Assuming that's fine, I think we can assume this is a firewall problem. Check that host's firewall first:

Code:

iptables -L -v
If that looks okay, I think it's probably your hosts or their service provider that is giving you grief so it's probably best at that point to raise the issue with them.

You can try generating smtp packets to see just which hop is dropping them with a utility like "hping". It's been a few years since I've had to use that though.

- Arch

RealMadrid2727 03-31-2009 01:10 PM

Thanks for the reply, archangel.

A few things:

I'm doing all of this from a Mac connected to the same network as the machine in question (in the datacenter) so I don't think it's something inherently wrong with the network, just with my abilities to pull this off without a hitch. The Mac itself (which I'm using to connect via SSH to the Ubuntu server) can do it all fine, I can send out test emails from there.

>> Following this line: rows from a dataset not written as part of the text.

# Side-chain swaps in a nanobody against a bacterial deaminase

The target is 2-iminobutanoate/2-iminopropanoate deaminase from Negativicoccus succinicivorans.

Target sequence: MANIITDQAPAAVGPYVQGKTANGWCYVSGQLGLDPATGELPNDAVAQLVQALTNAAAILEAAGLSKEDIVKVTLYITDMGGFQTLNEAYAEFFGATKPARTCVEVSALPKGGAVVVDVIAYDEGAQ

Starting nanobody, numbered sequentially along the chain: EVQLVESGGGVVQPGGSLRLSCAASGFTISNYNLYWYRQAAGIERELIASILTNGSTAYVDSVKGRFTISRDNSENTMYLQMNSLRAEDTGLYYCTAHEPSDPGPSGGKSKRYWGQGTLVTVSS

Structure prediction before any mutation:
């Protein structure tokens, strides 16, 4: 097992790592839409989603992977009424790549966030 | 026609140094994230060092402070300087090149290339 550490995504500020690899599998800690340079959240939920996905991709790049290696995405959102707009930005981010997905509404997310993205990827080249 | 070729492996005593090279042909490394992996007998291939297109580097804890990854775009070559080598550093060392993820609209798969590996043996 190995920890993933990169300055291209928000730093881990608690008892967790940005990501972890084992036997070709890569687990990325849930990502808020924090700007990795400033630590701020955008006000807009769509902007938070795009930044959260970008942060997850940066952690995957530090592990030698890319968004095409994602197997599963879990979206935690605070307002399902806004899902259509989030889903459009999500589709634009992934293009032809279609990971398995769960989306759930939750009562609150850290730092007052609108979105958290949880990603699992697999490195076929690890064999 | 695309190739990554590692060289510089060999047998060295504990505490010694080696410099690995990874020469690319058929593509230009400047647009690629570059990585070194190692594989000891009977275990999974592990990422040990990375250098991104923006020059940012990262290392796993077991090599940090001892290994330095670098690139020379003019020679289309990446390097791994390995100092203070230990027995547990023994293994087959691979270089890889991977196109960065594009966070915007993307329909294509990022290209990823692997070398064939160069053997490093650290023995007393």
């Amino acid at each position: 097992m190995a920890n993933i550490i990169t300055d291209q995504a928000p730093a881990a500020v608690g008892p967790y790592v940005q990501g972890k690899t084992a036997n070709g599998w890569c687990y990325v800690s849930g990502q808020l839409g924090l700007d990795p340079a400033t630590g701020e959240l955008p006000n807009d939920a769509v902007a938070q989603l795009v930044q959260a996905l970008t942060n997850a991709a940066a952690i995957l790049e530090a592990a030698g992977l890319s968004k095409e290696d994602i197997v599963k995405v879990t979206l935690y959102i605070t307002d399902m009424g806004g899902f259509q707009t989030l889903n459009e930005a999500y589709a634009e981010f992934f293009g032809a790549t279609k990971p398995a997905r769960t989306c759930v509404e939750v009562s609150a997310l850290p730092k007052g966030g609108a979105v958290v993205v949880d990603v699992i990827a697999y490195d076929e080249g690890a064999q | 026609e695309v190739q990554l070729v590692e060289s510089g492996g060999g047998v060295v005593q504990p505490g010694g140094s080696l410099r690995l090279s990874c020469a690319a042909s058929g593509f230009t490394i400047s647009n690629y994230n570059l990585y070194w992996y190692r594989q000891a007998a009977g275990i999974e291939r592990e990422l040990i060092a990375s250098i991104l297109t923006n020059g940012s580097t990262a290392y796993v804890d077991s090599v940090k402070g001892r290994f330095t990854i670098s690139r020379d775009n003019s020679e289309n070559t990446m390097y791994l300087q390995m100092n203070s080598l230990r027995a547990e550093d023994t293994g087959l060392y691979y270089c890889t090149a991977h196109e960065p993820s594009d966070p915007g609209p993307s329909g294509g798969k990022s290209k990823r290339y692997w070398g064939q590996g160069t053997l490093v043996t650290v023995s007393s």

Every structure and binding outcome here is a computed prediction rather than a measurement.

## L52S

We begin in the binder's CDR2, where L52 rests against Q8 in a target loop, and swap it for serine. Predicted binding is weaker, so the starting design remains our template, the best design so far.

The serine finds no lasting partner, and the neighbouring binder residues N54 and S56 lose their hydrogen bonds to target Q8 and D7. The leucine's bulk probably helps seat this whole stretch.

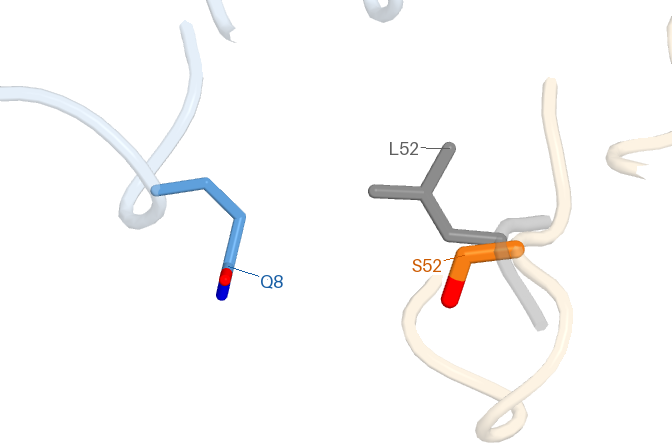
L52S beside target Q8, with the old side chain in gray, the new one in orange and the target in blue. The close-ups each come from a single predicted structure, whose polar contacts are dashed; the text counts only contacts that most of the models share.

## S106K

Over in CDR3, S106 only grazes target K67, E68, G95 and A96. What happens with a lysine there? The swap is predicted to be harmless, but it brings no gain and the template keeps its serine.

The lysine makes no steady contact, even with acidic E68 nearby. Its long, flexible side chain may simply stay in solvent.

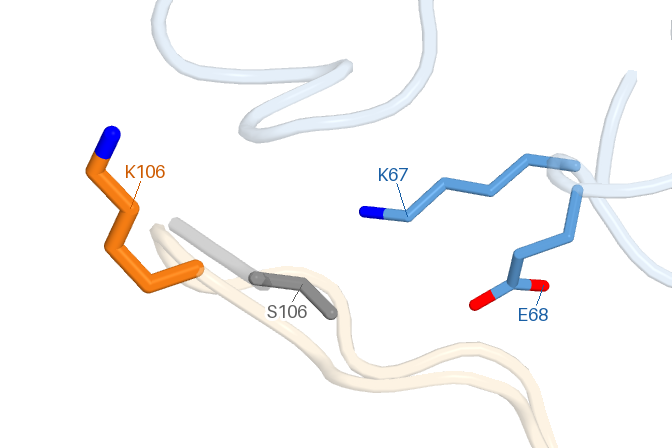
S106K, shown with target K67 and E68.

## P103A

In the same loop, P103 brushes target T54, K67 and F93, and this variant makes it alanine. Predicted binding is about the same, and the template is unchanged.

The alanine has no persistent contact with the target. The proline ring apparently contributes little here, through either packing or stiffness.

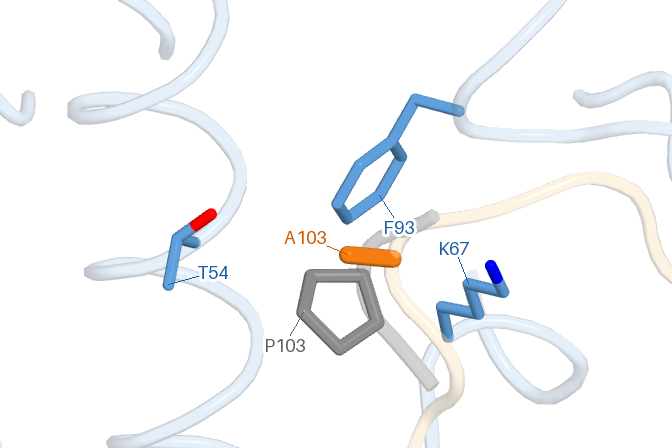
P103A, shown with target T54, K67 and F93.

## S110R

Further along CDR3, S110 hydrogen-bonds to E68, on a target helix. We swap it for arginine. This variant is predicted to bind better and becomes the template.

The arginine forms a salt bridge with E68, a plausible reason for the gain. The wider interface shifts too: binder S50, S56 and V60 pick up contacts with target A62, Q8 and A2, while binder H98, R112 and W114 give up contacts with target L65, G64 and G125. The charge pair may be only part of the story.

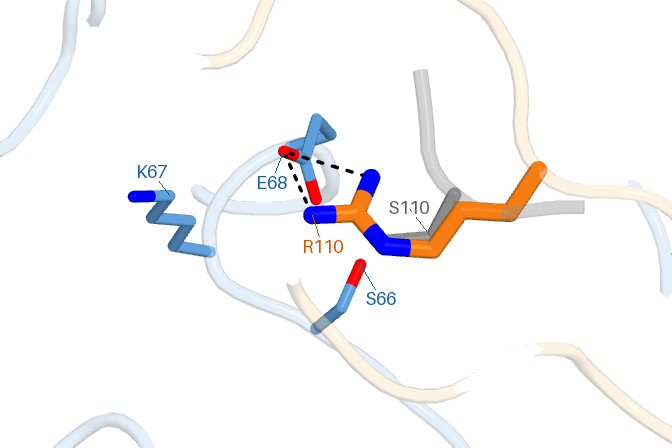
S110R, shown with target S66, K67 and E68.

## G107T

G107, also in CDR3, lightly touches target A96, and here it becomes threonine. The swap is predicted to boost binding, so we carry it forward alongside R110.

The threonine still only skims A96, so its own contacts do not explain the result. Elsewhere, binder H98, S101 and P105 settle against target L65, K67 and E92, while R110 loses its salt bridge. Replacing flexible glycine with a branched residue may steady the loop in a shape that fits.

Here's the IPTables output:

Code:

# iptables -L -v
Chain INPUT (policy ACCEPT 86083 packets, 7967K bytes)
 pkts bytes target    prot opt in    out    source              destination       

Chain FORWARD (policy ACCEPT 0 packets, 0 bytes)
 pkts bytes target    prot opt in    out    source              destination       

Chain OUTPUT (policy ACCEPT 133K packets, 170M bytes)
 pkts bytes target    prot opt in    out    source              destination

Pings are fine, connecting to the machine via SSH remotely is fine, I can telnet localhost 25 and ehlo fine.

archangel_617b 03-31-2009 03:16 PM

All looks and sounds sane to me. This is usually a trivial setup. What about trying to connect to other mail systems? Try Google and a couple others, maybe it is just a coincidence the three networks you've tried aren't working for you ...

Other than that, not too sure. This is normally a pretty trivial setup...

- Arch

RealMadrid2727 03-31-2009 03:46 PM

Tried using Sendmail and Citadel instead of Postfix, just for posterity.

Fail.

It's definitely the fact that I can't connect to anything via port 25, no idea why. No other ideas?

archangel_617b 03-31-2009 05:57 PM

Quote:

Originally Posted by RealMadrid2727 (Post 3494116)
Tried using Sendmail and Citadel instead of Postfix, just for posterity.

Fail.

It's definitely the fact that I can't connect to anything via port 25, no idea why. No other ideas?

Well, you can try using hping to see how far port 25 packets go. Or you can try setting up another mail server within the same network and see if the two systems can exchange mail.